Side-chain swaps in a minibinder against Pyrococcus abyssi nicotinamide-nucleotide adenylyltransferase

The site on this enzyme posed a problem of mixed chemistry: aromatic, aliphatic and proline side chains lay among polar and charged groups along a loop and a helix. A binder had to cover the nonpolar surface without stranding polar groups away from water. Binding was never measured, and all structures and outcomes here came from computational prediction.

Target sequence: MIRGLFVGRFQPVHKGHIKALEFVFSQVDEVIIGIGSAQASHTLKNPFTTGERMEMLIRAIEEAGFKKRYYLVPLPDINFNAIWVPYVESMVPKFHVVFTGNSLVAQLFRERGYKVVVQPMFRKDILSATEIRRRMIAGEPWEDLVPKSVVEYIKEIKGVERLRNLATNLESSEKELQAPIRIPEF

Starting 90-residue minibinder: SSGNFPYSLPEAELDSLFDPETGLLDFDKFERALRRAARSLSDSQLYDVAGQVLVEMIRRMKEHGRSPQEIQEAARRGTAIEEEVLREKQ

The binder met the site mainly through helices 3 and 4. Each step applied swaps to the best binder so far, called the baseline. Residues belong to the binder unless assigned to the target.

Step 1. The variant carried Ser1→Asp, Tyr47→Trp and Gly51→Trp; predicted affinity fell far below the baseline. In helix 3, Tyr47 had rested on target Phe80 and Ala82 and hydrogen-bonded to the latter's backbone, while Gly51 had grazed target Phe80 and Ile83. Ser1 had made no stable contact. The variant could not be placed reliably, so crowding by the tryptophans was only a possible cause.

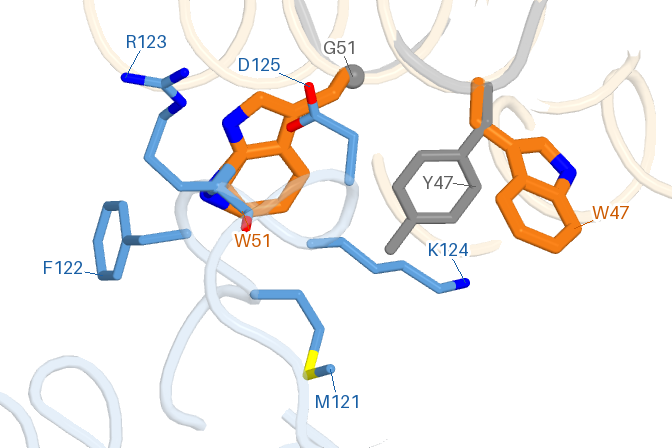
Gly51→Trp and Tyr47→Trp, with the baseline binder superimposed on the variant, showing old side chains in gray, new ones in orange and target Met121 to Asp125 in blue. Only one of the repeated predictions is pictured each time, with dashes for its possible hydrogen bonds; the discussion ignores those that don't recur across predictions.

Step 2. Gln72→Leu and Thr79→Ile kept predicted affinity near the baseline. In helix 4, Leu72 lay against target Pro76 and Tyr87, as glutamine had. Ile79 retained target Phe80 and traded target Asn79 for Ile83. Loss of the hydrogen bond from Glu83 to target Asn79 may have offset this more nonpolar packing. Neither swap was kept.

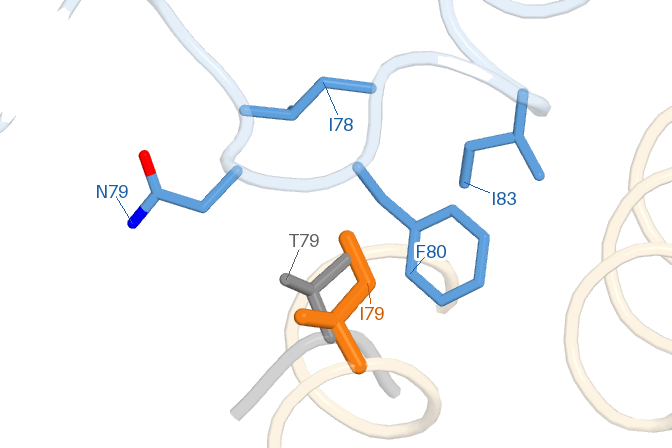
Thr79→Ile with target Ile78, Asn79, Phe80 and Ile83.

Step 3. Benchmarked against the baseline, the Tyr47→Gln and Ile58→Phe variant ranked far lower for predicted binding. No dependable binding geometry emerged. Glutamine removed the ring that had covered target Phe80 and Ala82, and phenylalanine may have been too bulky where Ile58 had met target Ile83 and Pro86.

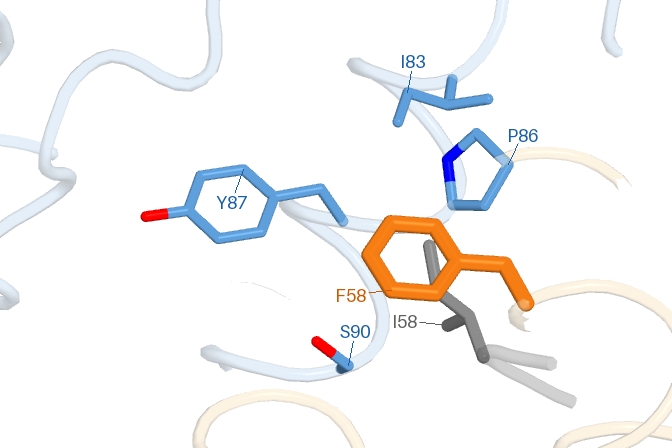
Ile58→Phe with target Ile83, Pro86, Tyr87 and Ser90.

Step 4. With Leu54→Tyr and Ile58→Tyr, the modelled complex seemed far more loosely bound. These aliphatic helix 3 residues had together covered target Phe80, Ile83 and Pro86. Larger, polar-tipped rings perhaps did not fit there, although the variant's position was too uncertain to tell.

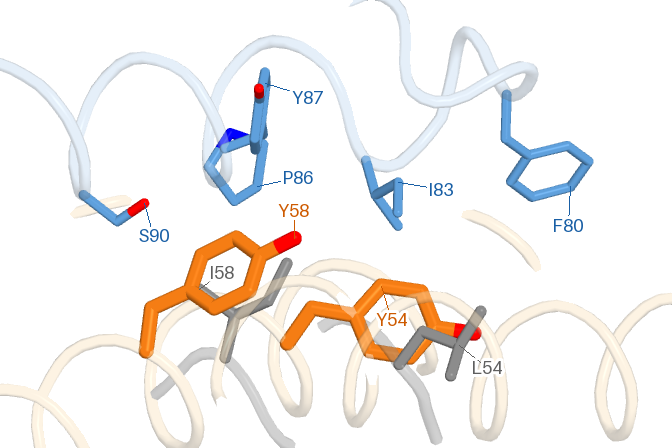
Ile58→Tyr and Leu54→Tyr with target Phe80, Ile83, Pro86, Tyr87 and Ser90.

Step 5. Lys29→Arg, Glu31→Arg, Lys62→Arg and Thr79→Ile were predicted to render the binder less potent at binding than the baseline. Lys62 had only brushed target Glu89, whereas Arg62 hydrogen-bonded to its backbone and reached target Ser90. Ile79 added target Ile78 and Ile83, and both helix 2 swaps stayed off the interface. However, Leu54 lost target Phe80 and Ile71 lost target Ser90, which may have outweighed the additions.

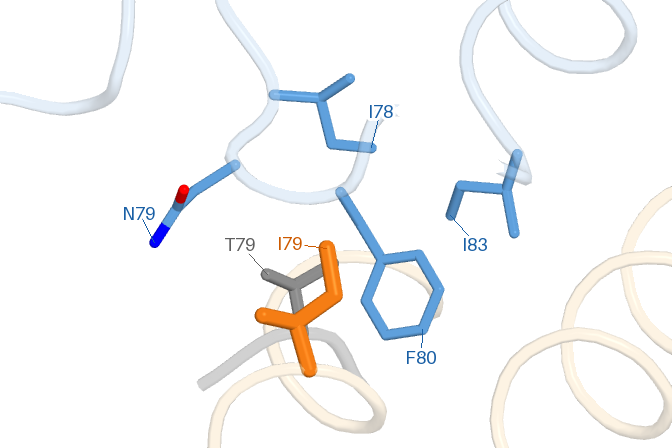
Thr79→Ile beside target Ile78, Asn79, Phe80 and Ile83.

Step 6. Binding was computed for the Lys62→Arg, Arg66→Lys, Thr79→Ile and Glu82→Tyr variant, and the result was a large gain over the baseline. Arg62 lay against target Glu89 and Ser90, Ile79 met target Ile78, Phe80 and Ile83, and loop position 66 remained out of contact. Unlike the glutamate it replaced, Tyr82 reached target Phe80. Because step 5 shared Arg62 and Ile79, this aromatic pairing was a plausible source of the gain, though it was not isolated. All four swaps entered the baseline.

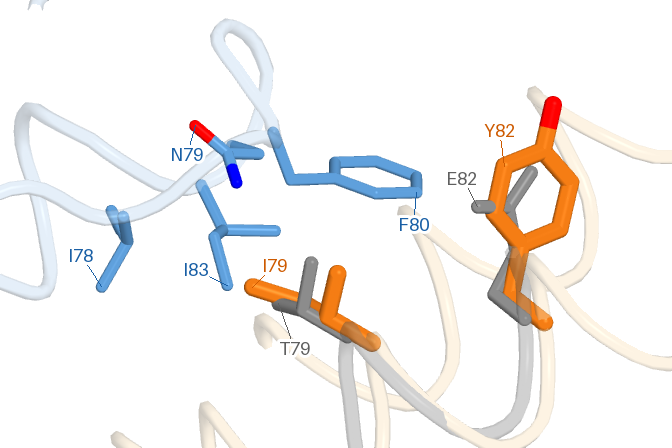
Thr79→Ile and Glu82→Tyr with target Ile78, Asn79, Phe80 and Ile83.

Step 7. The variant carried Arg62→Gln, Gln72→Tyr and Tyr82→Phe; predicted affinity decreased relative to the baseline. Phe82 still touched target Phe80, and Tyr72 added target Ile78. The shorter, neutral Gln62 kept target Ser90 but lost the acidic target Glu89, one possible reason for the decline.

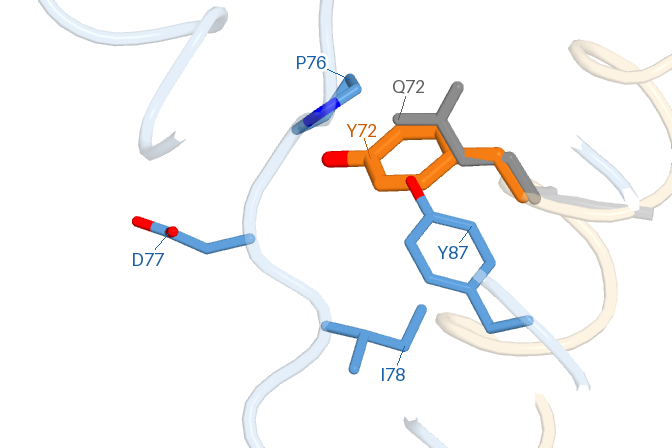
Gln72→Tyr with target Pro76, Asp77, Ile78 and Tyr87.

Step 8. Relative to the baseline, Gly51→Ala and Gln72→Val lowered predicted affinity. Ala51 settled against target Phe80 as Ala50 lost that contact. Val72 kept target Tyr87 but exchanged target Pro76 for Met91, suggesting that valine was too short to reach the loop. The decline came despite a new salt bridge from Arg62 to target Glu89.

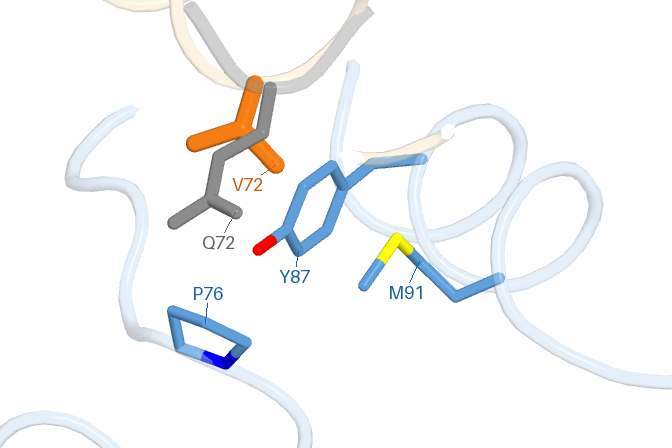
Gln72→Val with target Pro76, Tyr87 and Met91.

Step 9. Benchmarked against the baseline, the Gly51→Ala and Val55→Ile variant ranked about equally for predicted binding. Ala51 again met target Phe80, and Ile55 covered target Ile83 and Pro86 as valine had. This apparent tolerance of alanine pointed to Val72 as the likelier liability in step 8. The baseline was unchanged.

_Task details_
Would you repeat the material exactly, keeping out any pictures?

_Response box_
Side-chain swaps in a minibinder against Pyrococcus abyssi nicotinamide-nucleotide adenylyltransferase

The site on this enzyme posed a problem of mixed chemistry: aromatic, aliphatic and proline side chains lay among polar and charged groups along a loop and a helix. A binder had to cover the nonpolar surface without stranding polar groups away from water. Binding was never measured, and all structures and outcomes here came from computational prediction.

Target sequence: MIRGLFVGRFQPVHKGHIKALEFVFSQVDEVIIGIGSAQASHTLKNPFTTGERMEMLIRAIEEAGFKKRYYLVPLPDINFNAIWVPYVESMVPKFHVVFTGNSLVAQLFRERGYKVVVQPMFRKDILSATEIRRRMIAGEPWEDLVPKSVVEYIKEIKGVERLRNLATNLESSEKELQAPIRIPEF

Starting 90-residue minibinder: SSGNFPYSLPEAELDSLFDPETGLLDFDKFERALRRAARSLSDSQLYDVAGQVLVEMIRRMKEHGRSPQEIQEAARRGTAIEEEVLREKQ

The binder met the site mainly through helices 3 and 4. Each step applied swaps to the best binder so far, called the baseline. Residues belong to the binder unless assigned to the target.

Step 1. The variant carried Ser1→Asp, Tyr47→Trp and Gly51→Trp; predicted affinity fell far below the baseline. In helix 3, Tyr47 had rested on target Phe80 and Ala82 and hydrogen-bonded to the latter's backbone, while Gly51 had grazed target Phe80 and Ile83. Ser1 had made no stable contact. The variant could not be placed reliably, so crowding by the tryptophans was only a possible cause.

Gly51→Trp and Tyr47→Trp, with the baseline binder superimposed on the variant, showing old side chains in gray, new ones in orange and target Met121 to Asp125 in blue. Only one of the repeated predictions is pictured each time, with dashes for its possible hydrogen bonds; the discussion ignores those that don't recur across predictions.

Step 2. Gln72→Leu and Thr79→Ile kept predicted affinity near the baseline. In helix 4, Leu72 lay against target Pro76 and Tyr87, as glutamine had. Ile79 retained target Phe80 and traded target Asn79 for Ile83. Loss of the hydrogen bond from Glu83 to target Asn79 may have offset this more nonpolar packing. Neither swap was kept.

Thr79→Ile with target Ile78, Asn79, Phe80 and Ile83.

Step 3. Benchmarked against the baseline, the Tyr47→Gln and Ile58→Phe variant ranked far lower for predicted binding. No dependable binding geometry emerged. Glutamine removed the ring that had covered target Phe80 and Ala82, and phenylalanine may have been too bulky where Ile58 had met target Ile83 and Pro86.

Ile58→Phe with target Ile83, Pro86, Tyr87 and Ser90.

Step 4. With Leu54→Tyr and Ile58→Tyr, the modelled complex seemed far more loosely bound. These aliphatic helix 3 residues had together covered target Phe80, Ile83 and Pro86. Larger, polar-tipped rings perhaps did not fit there, although the variant's position was too uncertain to tell.

Ile58→Tyr and Leu54→Tyr with target Phe80, Ile83, Pro86, Tyr87 and Ser90.

Step 5. Lys29→Arg, Glu31→Arg, Lys62→Arg and Thr79→Ile were predicted to render the binder less potent at binding than the baseline. Lys62 had only brushed target Glu89, whereas Arg62 hydrogen-bonded to its backbone and reached target Ser90. Ile79 added target Ile78 and Ile83, and both helix 2 swaps stayed off the interface. However, Leu54 lost target Phe80 and Ile71 lost target Ser90, which may have outweighed the additions.

Thr79→Ile beside target Ile78, Asn79, Phe80 and Ile83.

Step 6. Binding was computed for the Lys62→Arg, Arg66→Lys, Thr79→Ile and Glu82→Tyr variant, and the result was a large gain over the baseline. Arg62 lay against target Glu89 and Ser90, Ile79 met target Ile78, Phe80 and Ile83, and loop position 66 remained out of contact. Unlike the glutamate it replaced, Tyr82 reached target Phe80. Because step 5 shared Arg62 and Ile79, this aromatic pairing was a plausible source of the gain, though it was not isolated. All four swaps entered the baseline.

Thr79→Ile and Glu82→Tyr with target Ile78, Asn79, Phe80 and Ile83.

Step 7. The variant carried Arg62→Gln, Gln72→Tyr and Tyr82→Phe; predicted affinity decreased relative to the baseline. Phe82 still touched target Phe80, and Tyr72 added target Ile78. The shorter, neutral Gln62 kept target Ser90 but lost the acidic target Glu89, one possible reason for the decline.

Gln72→Tyr with target Pro76, Asp77, Ile78 and Tyr87.

Step 8. Relative to the baseline, Gly51→Ala and Gln72→Val lowered predicted affinity. Ala51 settled against target Phe80 as Ala50 lost that contact. Val72 kept target Tyr87 but exchanged target Pro76 for Met91, suggesting that valine was too short to reach the loop. The decline came despite a new salt bridge from Arg62 to target Glu89.

Gln72→Val with target Pro76, Tyr87 and Met91.

Step 9. Benchmarked against the baseline, the Gly51→Ala and Val55→Ile variant ranked about equally for predicted binding. Ala51 again met target Phe80, and Ile55 covered target Ile83 and Pro86 as valine had. This apparent tolerance of alanine pointed to Val72 as the likelier liability in step 8. The baseline was unchanged.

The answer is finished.